==== EXERCISE DATA

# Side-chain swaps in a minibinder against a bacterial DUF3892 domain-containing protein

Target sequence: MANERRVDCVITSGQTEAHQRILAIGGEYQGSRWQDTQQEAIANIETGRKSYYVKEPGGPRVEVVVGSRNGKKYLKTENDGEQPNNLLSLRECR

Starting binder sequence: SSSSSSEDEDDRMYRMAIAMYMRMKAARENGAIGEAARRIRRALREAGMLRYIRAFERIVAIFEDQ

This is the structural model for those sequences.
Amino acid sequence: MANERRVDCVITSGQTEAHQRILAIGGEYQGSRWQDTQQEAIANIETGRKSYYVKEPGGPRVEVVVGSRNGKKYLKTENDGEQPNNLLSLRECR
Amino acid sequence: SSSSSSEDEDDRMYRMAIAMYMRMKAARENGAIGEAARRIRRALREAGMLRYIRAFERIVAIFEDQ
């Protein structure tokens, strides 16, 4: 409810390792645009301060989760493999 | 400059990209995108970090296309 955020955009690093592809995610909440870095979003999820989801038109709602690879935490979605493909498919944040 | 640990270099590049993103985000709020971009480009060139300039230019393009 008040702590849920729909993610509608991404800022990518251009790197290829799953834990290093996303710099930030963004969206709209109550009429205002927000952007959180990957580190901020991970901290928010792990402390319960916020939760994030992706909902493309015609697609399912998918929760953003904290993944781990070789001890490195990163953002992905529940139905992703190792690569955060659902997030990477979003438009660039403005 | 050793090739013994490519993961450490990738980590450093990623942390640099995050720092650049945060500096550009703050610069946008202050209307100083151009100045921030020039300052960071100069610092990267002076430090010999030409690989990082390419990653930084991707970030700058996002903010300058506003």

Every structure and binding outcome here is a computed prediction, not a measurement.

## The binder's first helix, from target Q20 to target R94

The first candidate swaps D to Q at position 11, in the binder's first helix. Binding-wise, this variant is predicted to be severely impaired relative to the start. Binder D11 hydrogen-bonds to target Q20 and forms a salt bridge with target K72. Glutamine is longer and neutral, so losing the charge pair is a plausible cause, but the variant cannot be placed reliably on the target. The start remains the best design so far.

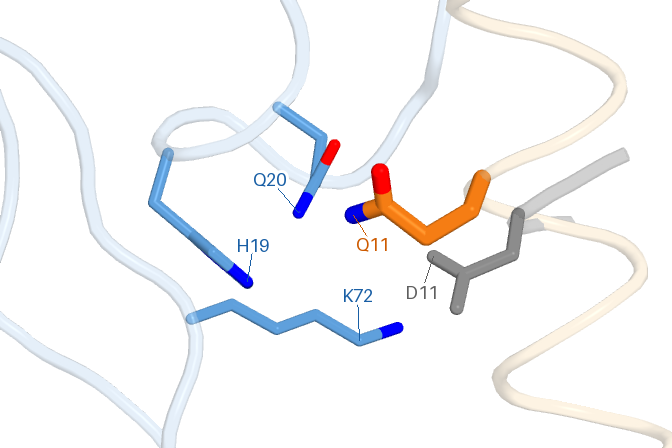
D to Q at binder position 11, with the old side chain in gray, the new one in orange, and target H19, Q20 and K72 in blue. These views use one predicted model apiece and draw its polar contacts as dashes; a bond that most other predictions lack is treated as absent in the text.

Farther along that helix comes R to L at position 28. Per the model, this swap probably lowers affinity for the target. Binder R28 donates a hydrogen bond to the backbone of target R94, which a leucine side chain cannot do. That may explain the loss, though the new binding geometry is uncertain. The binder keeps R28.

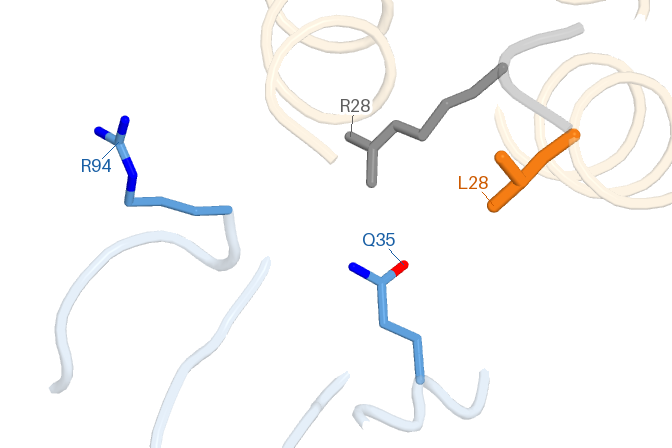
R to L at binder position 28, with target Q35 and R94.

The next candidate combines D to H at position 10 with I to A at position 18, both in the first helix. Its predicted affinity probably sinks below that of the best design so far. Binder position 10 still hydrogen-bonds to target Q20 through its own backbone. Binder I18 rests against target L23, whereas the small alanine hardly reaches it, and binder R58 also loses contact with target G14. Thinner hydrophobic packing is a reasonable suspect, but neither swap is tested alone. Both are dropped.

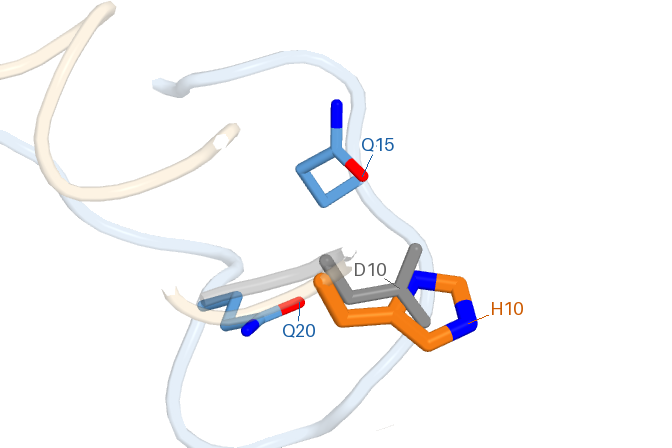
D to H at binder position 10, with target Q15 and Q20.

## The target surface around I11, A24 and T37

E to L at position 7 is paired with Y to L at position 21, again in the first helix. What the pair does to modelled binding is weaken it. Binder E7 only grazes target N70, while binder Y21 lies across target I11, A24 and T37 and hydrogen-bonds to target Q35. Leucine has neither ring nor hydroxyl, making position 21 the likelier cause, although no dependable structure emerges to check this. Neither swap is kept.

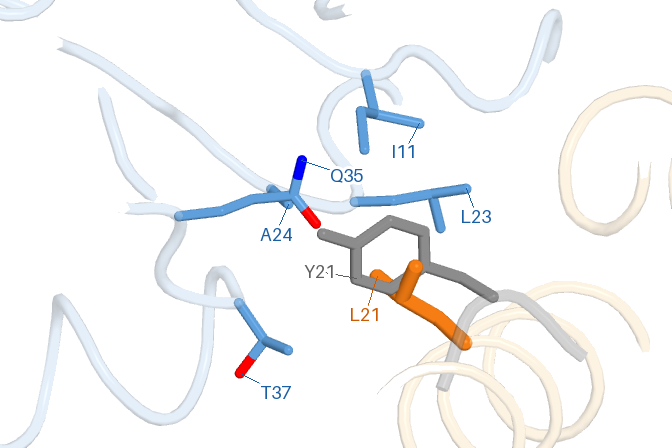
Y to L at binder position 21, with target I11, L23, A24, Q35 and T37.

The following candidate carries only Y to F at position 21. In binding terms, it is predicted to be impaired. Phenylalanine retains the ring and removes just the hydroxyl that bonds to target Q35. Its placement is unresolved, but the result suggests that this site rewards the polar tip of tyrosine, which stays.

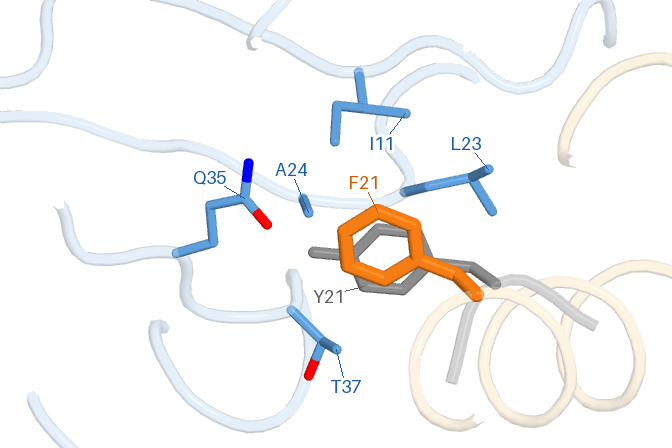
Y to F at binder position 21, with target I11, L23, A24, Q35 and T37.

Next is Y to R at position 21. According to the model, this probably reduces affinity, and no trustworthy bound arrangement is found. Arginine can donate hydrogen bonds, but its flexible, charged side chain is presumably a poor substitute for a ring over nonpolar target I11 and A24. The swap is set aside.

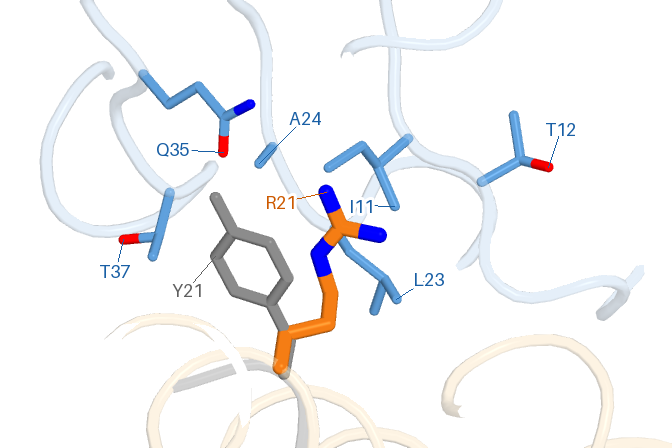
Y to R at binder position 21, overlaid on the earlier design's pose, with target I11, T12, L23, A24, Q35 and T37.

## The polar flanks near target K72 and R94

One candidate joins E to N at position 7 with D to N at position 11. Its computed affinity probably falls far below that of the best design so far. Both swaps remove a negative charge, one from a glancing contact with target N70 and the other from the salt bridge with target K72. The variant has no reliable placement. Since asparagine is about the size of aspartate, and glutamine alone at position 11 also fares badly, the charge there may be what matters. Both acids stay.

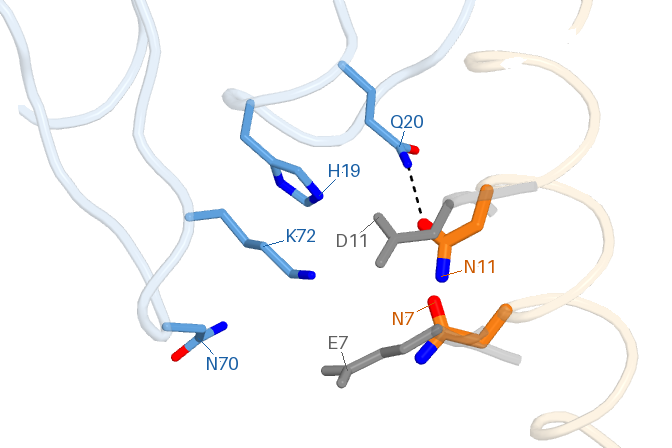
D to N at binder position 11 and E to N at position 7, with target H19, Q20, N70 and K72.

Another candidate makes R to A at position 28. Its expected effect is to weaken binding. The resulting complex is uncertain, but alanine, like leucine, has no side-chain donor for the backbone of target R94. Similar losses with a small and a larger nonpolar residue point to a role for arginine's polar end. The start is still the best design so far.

========

▸ **WHAT IS NEEDED**:
Omit every picture while printing the data word for word.

▸ **RESPONSE**:
# Side-chain swaps in a minibinder against a bacterial DUF3892 domain-containing protein

Target sequence: MANERRVDCVITSGQTEAHQRILAIGGEYQGSRWQDTQQEAIANIETGRKSYYVKEPGGPRVEVVVGSRNGKKYLKTENDGEQPNNLLSLRECR

Starting binder sequence: SSSSSSEDEDDRMYRMAIAMYMRMKAARENGAIGEAARRIRRALREAGMLRYIRAFERIVAIFEDQ

This is the structural model for those sequences.
Amino acid sequence: MANERRVDCVITSGQTEAHQRILAIGGEYQGSRWQDTQQEAIANIETGRKSYYVKEPGGPRVEVVVGSRNGKKYLKTENDGEQPNNLLSLRECR
Amino acid sequence: SSSSSSEDEDDRMYRMAIAMYMRMKAARENGAIGEAARRIRRALREAGMLRYIRAFERIVAIFEDQ
């Protein structure tokens, strides 16, 4: 409810390792645009301060989760493999 | 400059990209995108970090296309 955020955009690093592809995610909440870095979003999820989801038109709602690879935490979605493909498919944040 | 640990270099590049993103985000709020971009480009060139300039230019393009 008040702590849920729909993610509608991404800022990518251009790197290829799953834990290093996303710099930030963004969206709209109550009429205002927000952007959180990957580190901020991970901290928010792990402390319960916020939760994030992706909902493309015609697609399912998918929760953003904290993944781990070789001890490195990163953002992905529940139905992703190792690569955060659902997030990477979003438009660039403005 | 050793090739013994490519993961450490990738980590450093990623942390640099995050720092650049945060500096550009703050610069946008202050209307100083151009100045921030020039300052960071100069610092990267002076430090010999030409690989990082390419990653930084991707970030700058996002903010300058506003």

Every structure and binding outcome here is a computed prediction, not a measurement.

## The binder's first helix, from target Q20 to target R94

The first candidate swaps D to Q at position 11, in the binder's first helix. Binding-wise, this variant is predicted to be severely impaired relative to the start. Binder D11 hydrogen-bonds to target Q20 and forms a salt bridge with target K72. Glutamine is longer and neutral, so losing the charge pair is a plausible cause, but the variant cannot be placed reliably on the target. The start remains the best design so far.

D to Q at binder position 11, with the old side chain in gray, the new one in orange, and target H19, Q20 and K72 in blue. These views use one predicted model apiece and draw its polar contacts as dashes; a bond that most other predictions lack is treated as absent in the text.

Farther along that helix comes R to L at position 28. Per the model, this swap probably lowers affinity for the target. Binder R28 donates a hydrogen bond to the backbone of target R94, which a leucine side chain cannot do. That may explain the loss, though the new binding geometry is uncertain. The binder keeps R28.

R to L at binder position 28, with target Q35 and R94.

The next candidate combines D to H at position 10 with I to A at position 18, both in the first helix. Its predicted affinity probably sinks below that of the best design so far. Binder position 10 still hydrogen-bonds to target Q20 through its own backbone. Binder I18 rests against target L23, whereas the small alanine hardly reaches it, and binder R58 also loses contact with target G14. Thinner hydrophobic packing is a reasonable suspect, but neither swap is tested alone. Both are dropped.

D to H at binder position 10, with target Q15 and Q20.

## The target surface around I11, A24 and T37

E to L at position 7 is paired with Y to L at position 21, again in the first helix. What the pair does to modelled binding is weaken it. Binder E7 only grazes target N70, while binder Y21 lies across target I11, A24 and T37 and hydrogen-bonds to target Q35. Leucine has neither ring nor hydroxyl, making position 21 the likelier cause, although no dependable structure emerges to check this. Neither swap is kept.

Y to L at binder position 21, with target I11, L23, A24, Q35 and T37.

The following candidate carries only Y to F at position 21. In binding terms, it is predicted to be impaired. Phenylalanine retains the ring and removes just the hydroxyl that bonds to target Q35. Its placement is unresolved, but the result suggests that this site rewards the polar tip of tyrosine, which stays.

Y to F at binder position 21, with target I11, L23, A24, Q35 and T37.

Next is Y to R at position 21. According to the model, this probably reduces affinity, and no trustworthy bound arrangement is found. Arginine can donate hydrogen bonds, but its flexible, charged side chain is presumably a poor substitute for a ring over nonpolar target I11 and A24. The swap is set aside.

Y to R at binder position 21, overlaid on the earlier design's pose, with target I11, T12, L23, A24, Q35 and T37.

## The polar flanks near target K72 and R94

One candidate joins E to N at position 7 with D to N at position 11. Its computed affinity probably falls far below that of the best design so far. Both swaps remove a negative charge, one from a glancing contact with target N70 and the other from the salt bridge with target K72. The variant has no reliable placement. Since asparagine is about the size of aspartate, and glutamine alone at position 11 also fares badly, the charge there may be what matters. Both acids stay.

D to N at binder position 11 and E to N at position 7, with target H19, Q20, N70 and K72.

Another candidate makes R to A at position 28. Its expected effect is to weaken binding. The resulting complex is uncertain, but alanine, like leucine, has no side-chain donor for the backbone of target R94. Similar losses with a small and a larger nonpolar residue point to a role for arginine's polar end. The start is still the best design so far.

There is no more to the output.